Let us now take those four square walls of the Temple (each 600 feet in length) and transport them to center over the Dome of the Rock some 1000 feet north of the Gihon Spring. The TOWER would indeed fit well into the enclosure known as the Haram esh-Sharif. But its southeast corner would NOT be located in the bottom of the Kidron Valley as Josephus said it was (it would be up on the level area of the Haram), nor would its northeast corner be precipitous and over the Kidron Valley as Josephus also reiterated. Indeed, if the Temple stood over the Dome of the Rock, the Temple platform on top of a 40-story skyscraper would have been higher than the top summit of the Mount of Olives. In no way was this the proper scenario. If, however, one will return the Temple and its dimensions (as Josephus gave them) to the Gihon Spring site, everything fits perfectly. What this shows is the fact that the walls around the Haram esh-Sharif are NOT those of the former Temple. They are those of Fort Antonia (which are not a square of 600 feet, but of much larger — over double the size of the Temple). Even the walls of the Haram are not precisely rectangular. They are trapezium in shape. It also makes perfect sense that Titus would have wanted the Tenth Legion to be housed in this remaining fortress that survived the war that formerly overshadowed the Temple on its north side.

What happened to the stones of the Temple? All of the Temple and its walls were torn down to their foundations just as Jesus prophesied they would be. As a result of this fact, let us not get the two different buildings (Fort Antonia and the Temple) mixed up as all scholars and religious leaders have done since the time of the Crusades. It is time to get back to this truth of the Bible. The Haram esh-Sharif is NOT the site of the Temples. People in Jerusalem are now fighting over the wrong areas. All should read my book “The Temples that Jerusalem Forgot” where the historical evidence shows (without doubt) that the real place of the former Temples was over the Gihon Spring on the southeast ridge.

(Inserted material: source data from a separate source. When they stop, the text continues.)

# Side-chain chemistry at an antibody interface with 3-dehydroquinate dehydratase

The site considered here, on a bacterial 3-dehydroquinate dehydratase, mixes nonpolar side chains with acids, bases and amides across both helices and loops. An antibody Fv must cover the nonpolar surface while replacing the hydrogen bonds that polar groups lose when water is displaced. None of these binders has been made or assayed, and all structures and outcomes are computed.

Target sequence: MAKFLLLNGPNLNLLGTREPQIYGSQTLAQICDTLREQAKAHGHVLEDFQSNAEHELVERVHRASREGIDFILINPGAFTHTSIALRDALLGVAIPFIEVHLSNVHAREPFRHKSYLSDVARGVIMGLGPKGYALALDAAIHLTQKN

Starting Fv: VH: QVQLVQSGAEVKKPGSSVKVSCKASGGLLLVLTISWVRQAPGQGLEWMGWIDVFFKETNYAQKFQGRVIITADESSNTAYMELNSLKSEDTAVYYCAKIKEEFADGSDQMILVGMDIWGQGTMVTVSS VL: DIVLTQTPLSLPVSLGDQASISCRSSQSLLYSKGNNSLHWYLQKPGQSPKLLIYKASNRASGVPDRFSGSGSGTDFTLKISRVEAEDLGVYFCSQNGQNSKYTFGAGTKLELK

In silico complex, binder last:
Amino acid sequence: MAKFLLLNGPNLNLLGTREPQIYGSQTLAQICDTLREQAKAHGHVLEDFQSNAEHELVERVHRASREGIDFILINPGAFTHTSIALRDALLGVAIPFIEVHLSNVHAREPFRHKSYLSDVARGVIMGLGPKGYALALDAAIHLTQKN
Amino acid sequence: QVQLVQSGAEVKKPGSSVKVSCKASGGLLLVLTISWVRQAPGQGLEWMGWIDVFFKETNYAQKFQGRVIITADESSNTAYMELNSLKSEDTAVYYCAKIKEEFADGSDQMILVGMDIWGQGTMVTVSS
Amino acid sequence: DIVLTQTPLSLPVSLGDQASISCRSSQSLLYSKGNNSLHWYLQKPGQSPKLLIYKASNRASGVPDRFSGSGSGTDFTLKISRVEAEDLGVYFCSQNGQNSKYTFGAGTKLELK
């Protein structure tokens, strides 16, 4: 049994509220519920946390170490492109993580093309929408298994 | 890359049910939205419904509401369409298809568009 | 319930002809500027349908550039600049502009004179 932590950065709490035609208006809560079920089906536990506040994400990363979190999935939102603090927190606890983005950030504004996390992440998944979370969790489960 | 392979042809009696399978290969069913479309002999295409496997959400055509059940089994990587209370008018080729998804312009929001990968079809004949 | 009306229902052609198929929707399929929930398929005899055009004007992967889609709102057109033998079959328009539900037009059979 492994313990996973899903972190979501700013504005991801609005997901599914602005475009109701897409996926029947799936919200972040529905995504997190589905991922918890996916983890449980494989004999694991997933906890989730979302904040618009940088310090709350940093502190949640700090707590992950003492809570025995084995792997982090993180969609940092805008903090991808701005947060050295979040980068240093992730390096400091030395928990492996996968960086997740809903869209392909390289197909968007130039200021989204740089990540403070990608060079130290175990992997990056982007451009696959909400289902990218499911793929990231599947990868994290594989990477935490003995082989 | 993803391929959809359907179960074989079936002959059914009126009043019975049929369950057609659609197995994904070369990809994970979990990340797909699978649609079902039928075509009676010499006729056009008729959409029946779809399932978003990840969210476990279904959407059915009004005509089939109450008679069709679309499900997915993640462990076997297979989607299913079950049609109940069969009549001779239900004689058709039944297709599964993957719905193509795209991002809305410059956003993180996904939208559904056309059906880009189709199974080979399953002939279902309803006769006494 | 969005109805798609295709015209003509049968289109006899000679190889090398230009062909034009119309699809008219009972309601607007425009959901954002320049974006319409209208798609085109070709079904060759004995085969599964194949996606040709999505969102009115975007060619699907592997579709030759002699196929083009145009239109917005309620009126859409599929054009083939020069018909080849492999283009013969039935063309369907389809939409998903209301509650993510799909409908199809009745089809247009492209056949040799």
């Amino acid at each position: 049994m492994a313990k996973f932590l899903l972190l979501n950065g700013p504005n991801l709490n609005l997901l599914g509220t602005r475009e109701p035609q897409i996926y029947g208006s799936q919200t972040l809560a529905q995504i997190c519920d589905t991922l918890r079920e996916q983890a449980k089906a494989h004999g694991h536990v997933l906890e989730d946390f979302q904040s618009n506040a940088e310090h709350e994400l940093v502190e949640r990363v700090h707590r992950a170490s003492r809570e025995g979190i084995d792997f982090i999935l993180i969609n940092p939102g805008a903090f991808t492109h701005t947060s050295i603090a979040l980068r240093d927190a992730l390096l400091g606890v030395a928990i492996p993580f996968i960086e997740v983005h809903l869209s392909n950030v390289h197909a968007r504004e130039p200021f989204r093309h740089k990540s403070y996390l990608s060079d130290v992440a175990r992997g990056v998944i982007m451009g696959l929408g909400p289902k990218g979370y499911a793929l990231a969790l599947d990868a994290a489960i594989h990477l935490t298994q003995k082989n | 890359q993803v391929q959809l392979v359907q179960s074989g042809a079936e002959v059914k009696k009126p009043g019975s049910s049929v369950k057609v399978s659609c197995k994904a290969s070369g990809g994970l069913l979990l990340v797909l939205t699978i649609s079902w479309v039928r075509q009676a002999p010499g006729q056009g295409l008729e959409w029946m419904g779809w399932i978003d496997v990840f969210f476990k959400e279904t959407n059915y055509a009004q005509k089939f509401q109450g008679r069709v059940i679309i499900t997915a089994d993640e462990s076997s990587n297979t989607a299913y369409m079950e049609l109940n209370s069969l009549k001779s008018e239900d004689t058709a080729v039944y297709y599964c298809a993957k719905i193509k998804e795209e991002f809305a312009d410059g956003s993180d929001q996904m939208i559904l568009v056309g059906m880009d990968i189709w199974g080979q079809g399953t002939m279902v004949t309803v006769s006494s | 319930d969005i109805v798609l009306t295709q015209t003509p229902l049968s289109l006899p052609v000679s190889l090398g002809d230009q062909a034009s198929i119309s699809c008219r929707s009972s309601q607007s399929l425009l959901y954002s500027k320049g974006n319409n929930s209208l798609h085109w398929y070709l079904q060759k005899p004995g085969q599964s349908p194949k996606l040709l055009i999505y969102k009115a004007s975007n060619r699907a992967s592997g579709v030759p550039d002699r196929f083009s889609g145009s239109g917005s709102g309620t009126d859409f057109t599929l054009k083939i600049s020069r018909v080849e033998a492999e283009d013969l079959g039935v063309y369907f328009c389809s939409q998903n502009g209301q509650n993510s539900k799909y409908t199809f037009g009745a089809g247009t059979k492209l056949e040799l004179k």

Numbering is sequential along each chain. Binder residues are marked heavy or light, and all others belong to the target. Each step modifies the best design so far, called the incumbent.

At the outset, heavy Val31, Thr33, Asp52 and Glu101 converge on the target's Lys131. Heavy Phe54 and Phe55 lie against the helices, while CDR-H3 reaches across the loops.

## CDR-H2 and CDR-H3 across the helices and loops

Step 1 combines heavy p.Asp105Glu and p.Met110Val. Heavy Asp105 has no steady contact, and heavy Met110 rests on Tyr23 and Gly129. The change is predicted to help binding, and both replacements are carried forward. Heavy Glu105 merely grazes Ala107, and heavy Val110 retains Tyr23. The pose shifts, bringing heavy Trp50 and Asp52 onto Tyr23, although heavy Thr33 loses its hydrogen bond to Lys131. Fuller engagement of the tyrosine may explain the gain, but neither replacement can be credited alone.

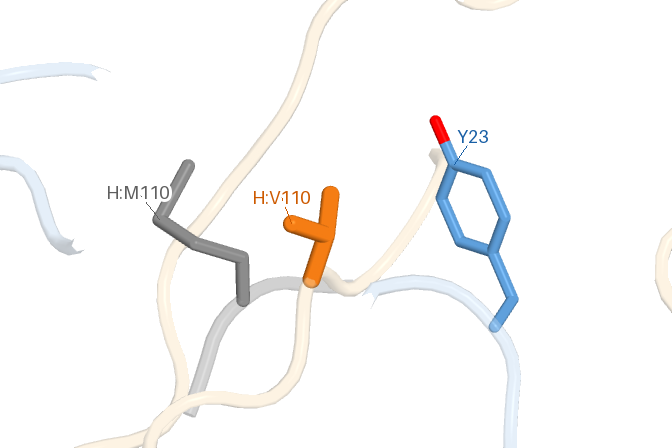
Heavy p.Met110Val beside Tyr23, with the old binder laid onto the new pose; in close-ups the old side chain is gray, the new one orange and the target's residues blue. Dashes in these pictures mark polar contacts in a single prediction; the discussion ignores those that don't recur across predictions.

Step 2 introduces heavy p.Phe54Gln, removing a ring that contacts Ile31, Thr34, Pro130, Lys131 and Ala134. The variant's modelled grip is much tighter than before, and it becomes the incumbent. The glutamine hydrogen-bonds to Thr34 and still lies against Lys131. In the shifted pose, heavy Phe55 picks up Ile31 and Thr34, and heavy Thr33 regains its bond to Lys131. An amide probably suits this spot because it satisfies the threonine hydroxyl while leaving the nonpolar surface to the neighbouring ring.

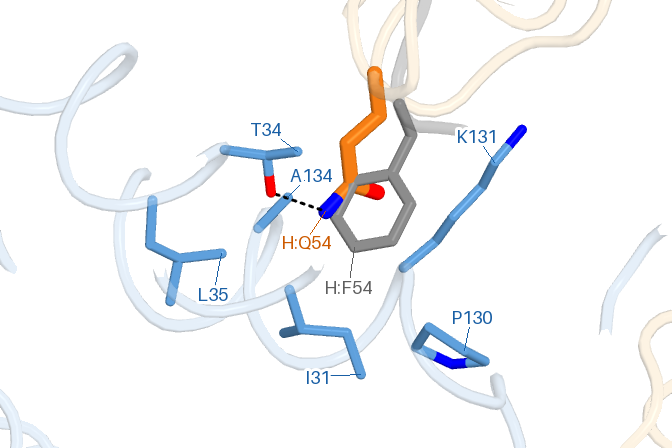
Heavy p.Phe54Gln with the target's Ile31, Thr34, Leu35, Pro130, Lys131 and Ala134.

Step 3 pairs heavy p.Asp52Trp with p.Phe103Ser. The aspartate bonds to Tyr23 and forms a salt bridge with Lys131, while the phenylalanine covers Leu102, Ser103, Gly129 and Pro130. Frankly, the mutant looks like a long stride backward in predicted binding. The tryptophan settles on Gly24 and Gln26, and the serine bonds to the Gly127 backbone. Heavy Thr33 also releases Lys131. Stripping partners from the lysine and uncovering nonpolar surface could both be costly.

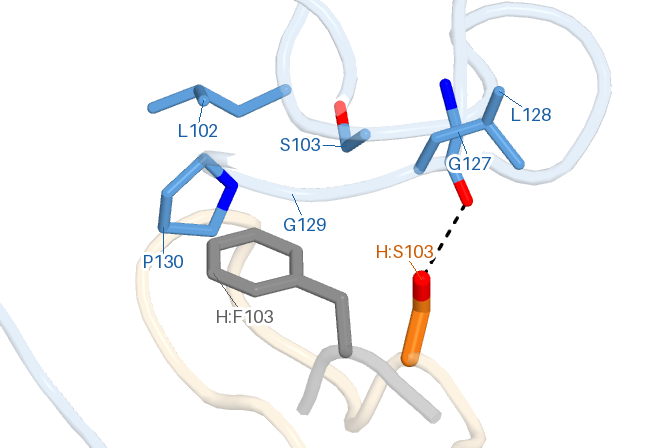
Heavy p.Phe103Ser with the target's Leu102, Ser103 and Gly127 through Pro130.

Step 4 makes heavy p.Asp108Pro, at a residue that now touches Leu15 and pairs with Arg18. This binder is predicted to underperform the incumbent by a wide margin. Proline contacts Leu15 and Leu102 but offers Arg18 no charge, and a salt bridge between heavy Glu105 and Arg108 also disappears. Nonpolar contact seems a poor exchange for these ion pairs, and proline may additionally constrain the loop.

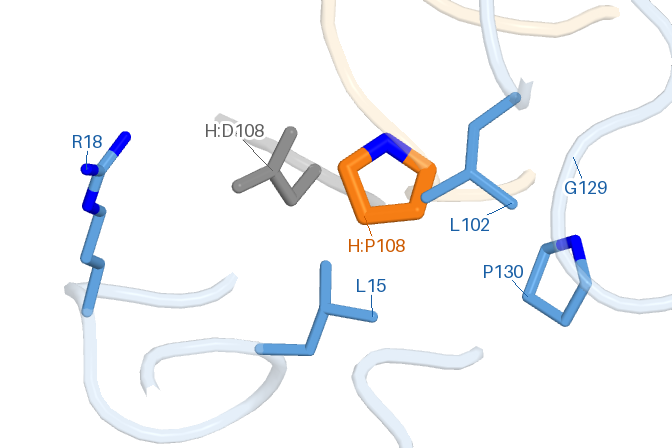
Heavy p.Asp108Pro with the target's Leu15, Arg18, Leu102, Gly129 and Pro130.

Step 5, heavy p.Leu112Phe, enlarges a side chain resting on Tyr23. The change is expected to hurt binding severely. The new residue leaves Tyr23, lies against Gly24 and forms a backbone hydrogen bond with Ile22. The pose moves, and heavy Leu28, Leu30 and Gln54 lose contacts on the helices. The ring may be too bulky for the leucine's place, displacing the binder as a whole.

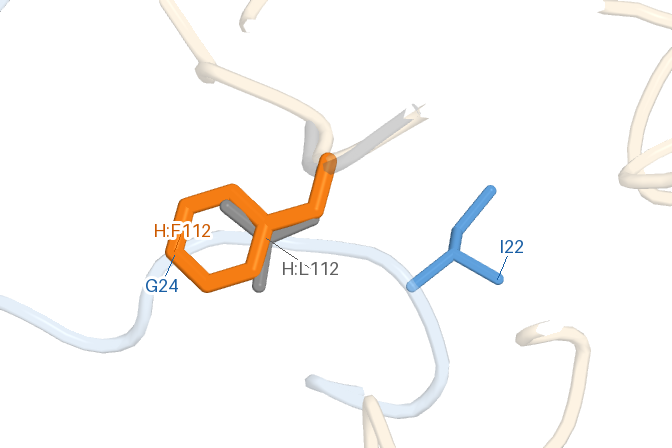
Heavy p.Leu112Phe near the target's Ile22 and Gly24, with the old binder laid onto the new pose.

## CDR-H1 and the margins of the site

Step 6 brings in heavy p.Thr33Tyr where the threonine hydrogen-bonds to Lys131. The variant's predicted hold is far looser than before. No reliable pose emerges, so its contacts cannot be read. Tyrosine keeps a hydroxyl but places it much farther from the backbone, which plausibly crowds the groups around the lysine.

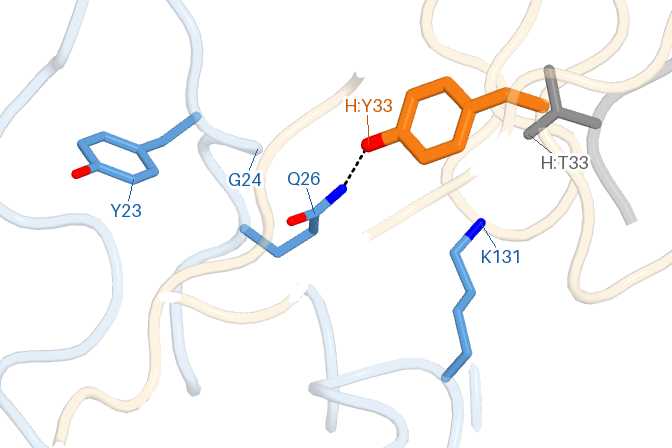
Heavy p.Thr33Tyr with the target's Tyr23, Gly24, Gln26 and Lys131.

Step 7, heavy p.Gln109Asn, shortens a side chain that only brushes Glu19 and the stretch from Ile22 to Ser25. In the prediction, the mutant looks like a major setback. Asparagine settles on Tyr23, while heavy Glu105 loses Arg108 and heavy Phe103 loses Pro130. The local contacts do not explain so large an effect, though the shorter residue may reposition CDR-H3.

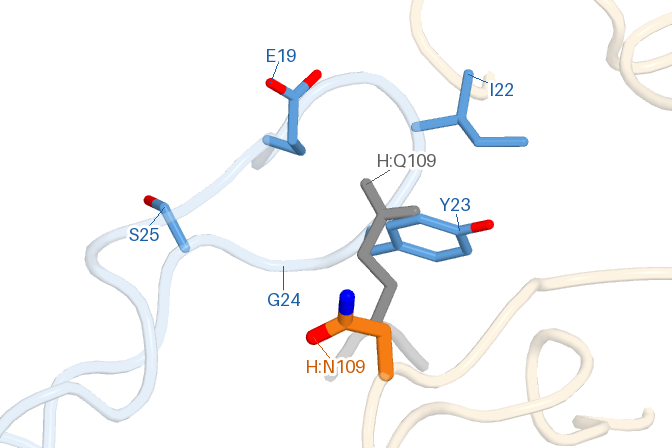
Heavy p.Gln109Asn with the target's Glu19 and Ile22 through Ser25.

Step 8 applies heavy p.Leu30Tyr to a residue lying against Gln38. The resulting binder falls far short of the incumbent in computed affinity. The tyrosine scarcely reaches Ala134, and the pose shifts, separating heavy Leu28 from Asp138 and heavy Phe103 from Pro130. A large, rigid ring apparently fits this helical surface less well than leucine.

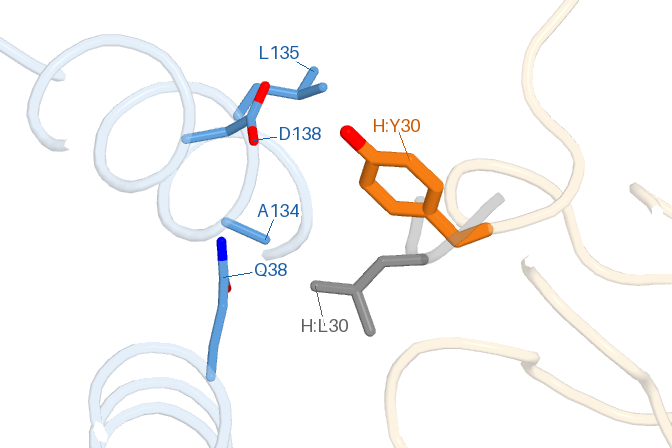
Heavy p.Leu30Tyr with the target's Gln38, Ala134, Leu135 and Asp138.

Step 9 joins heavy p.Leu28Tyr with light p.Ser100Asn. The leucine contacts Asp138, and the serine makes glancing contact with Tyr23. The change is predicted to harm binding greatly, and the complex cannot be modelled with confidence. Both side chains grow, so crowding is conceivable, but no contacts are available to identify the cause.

The Western (Wailing) Wall of the Jews

This abridgment of my book on the Temples needs a concluding comment regarding the Western (or Wailing) Wall where the Jewish people now congregate as their holiest of places in Judaism. On my Web Page on the Internet (where I have an abundance of historical information from early and even modern Jewish scholars), I show that the Jewish people paid no attention whatever to the present Western (Wailing) Wall until they finally took over the site from the Muslims (about 1570 C.E.) who in turn had renovated it from being a Christian holy place where Christian women would discard soiled undergarments. The Wailing Wall as a Jewish holy place is a modern invention that was selected for Jewish worship (without the slightest historical precedent) by one of the greatest mystics of the Kabbalistic age. His name was Isaac Luria (called “the Lion”) who in his many geographical mistakes (as I show in my research writings) selected the Western Wall as a holy place for the Jews to assemble. Rabbi Luria only sanctified and initiated this Western Wall in the last part of the sixteenth century – only 430 years ago.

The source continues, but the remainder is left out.